Objectives: To analyse the cardiovascular risk according to the SCORE chart in a series of patients with psoriatic arthritis, and to study the presence of subclinical cardiovascular disease by carotid ultrasound.
Methods: Cross-sectional descriptive study of patients with psoriatic arthritis attended in a tertiary hospital. The presence of classical cardiovascular risk factors and the clinical characteristics of the patients were recorded. The cardiovascular risk was calculated with SCORE, calibrated for Spain. Common carotid ultrasound was conducted to assess intima-media thickness and the presence of atheroma plaques. Patients were reclassified upon ultrasound results. Statistical analyses were made for sample description, and multivariate analyses were performed to investigate the associations with the presence of atheroma plaques.

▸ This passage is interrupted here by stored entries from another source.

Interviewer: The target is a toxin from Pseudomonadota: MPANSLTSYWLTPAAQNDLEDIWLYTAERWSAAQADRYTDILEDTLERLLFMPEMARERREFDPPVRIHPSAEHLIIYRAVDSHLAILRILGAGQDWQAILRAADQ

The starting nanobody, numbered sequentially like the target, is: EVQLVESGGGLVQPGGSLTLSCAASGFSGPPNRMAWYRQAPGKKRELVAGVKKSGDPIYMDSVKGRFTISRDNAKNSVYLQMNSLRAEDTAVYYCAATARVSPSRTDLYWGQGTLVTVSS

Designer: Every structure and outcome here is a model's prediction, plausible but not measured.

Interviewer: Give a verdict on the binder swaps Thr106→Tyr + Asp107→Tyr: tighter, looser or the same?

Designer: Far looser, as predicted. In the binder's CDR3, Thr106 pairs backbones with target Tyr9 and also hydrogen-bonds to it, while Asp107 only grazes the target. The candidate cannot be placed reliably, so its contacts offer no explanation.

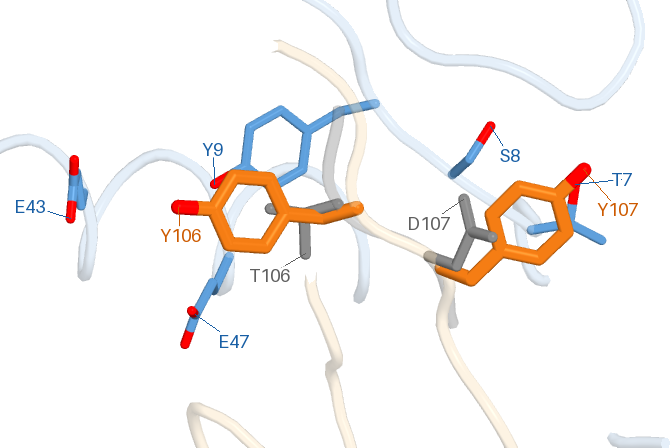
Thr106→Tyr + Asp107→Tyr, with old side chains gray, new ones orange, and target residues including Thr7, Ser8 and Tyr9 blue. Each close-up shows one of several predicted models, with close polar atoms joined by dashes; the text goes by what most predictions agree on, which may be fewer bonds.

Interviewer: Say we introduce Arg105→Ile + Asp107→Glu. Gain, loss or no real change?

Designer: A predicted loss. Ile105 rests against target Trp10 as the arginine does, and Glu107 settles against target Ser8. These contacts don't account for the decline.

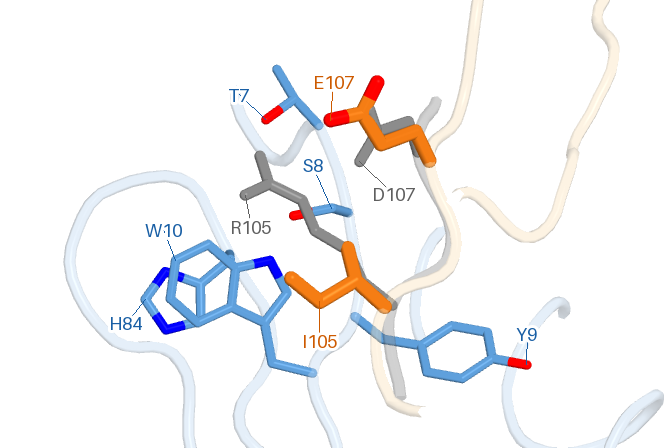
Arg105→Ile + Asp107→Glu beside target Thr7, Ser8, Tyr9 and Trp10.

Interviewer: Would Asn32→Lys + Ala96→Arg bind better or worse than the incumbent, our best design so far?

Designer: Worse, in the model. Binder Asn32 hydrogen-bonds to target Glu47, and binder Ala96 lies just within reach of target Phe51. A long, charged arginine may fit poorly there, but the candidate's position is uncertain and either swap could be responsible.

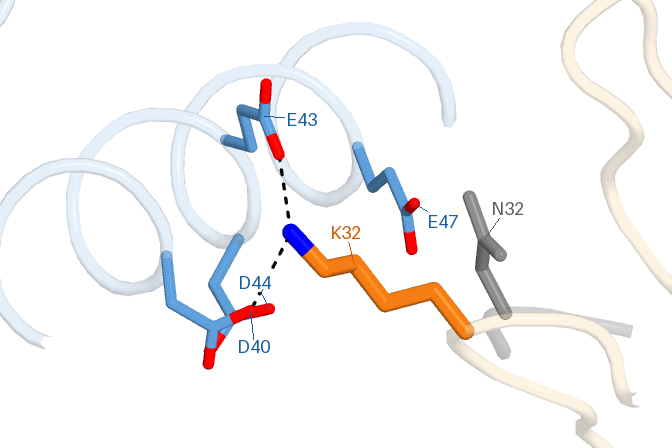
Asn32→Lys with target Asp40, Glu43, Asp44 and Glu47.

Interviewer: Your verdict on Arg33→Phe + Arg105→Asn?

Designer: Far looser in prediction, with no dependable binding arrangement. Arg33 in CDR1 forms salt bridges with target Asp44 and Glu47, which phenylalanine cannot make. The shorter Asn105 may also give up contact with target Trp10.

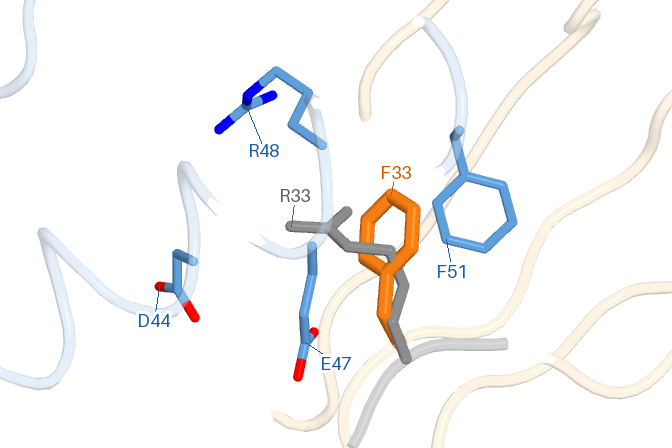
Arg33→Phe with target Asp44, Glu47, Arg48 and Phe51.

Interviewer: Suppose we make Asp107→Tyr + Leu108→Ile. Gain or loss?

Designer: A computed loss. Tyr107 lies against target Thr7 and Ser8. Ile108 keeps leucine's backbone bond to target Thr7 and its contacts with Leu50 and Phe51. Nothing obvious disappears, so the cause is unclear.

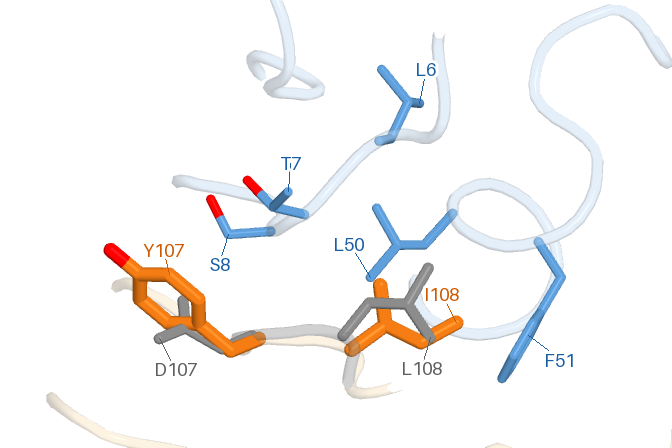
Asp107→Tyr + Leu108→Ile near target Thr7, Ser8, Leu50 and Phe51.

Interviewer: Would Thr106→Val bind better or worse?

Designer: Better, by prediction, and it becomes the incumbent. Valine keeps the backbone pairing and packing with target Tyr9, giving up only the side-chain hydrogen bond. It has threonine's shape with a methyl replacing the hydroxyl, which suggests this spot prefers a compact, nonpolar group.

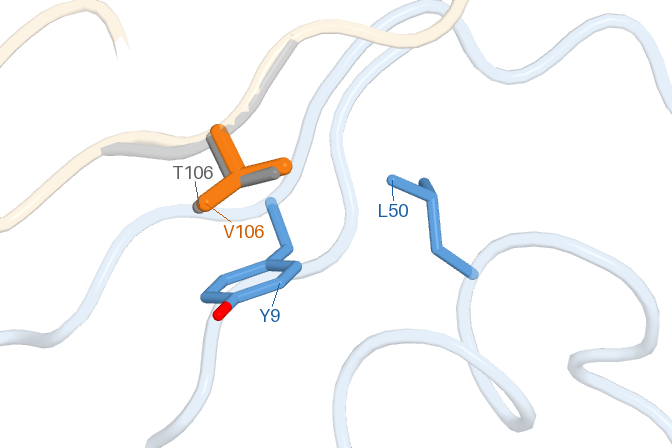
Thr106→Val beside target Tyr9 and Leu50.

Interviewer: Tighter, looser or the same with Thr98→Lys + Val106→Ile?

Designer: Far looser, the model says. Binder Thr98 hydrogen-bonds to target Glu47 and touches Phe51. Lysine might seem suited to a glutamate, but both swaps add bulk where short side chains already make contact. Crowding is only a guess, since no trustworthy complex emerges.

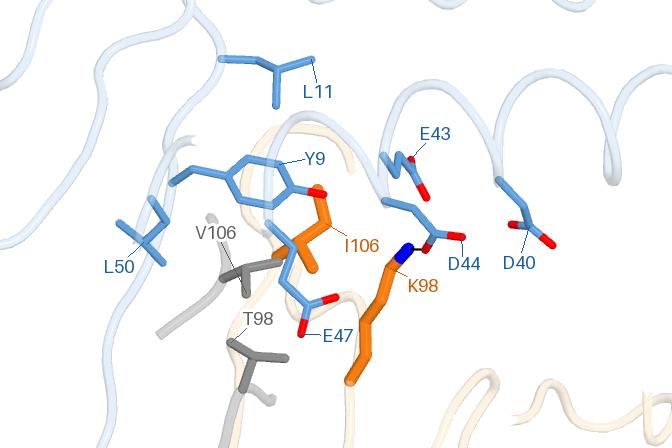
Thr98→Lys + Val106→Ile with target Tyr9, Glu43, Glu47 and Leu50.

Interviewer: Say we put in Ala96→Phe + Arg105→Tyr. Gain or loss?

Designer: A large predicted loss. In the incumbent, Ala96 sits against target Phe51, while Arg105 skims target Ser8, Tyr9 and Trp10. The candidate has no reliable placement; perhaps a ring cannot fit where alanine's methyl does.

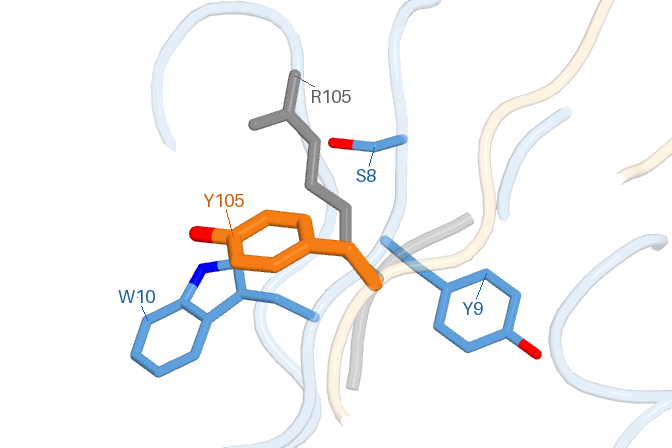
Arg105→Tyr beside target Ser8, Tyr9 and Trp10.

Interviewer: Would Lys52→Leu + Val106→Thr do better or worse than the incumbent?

Results: A total of 102 patients were included. According to SCORE charts, 70.6% of the patients had intermediate cardiovascular risk, 25.5% high risk and 3.9% very high risk. After the ultrasound study, 26.5% of the patients were upgraded, and reclassified as very high risk due to the presence of plaques. The presence of subclinical vascular disease was associated with higher uric acid levels (P=0.036) and the presence of 2 or more cardiovascular risk factors (P=0.021).
Conclusions: A considerable number of psoriatic arthritis patients have a priori moderate or high risk of a fatal cardiovascular event. Carotid ultrasound detects subclinical vascular disease and increases the real risk in a substantial proportion of patients. Cardiovascular risk prediction clinical tools such as the SCORE underestimate the presence of subclinical cardiovascular disease in patients with psoriatic arthritis.
Keywords: Cardiovascular risk; Carotid ultrasound; Psoriatic arthritis.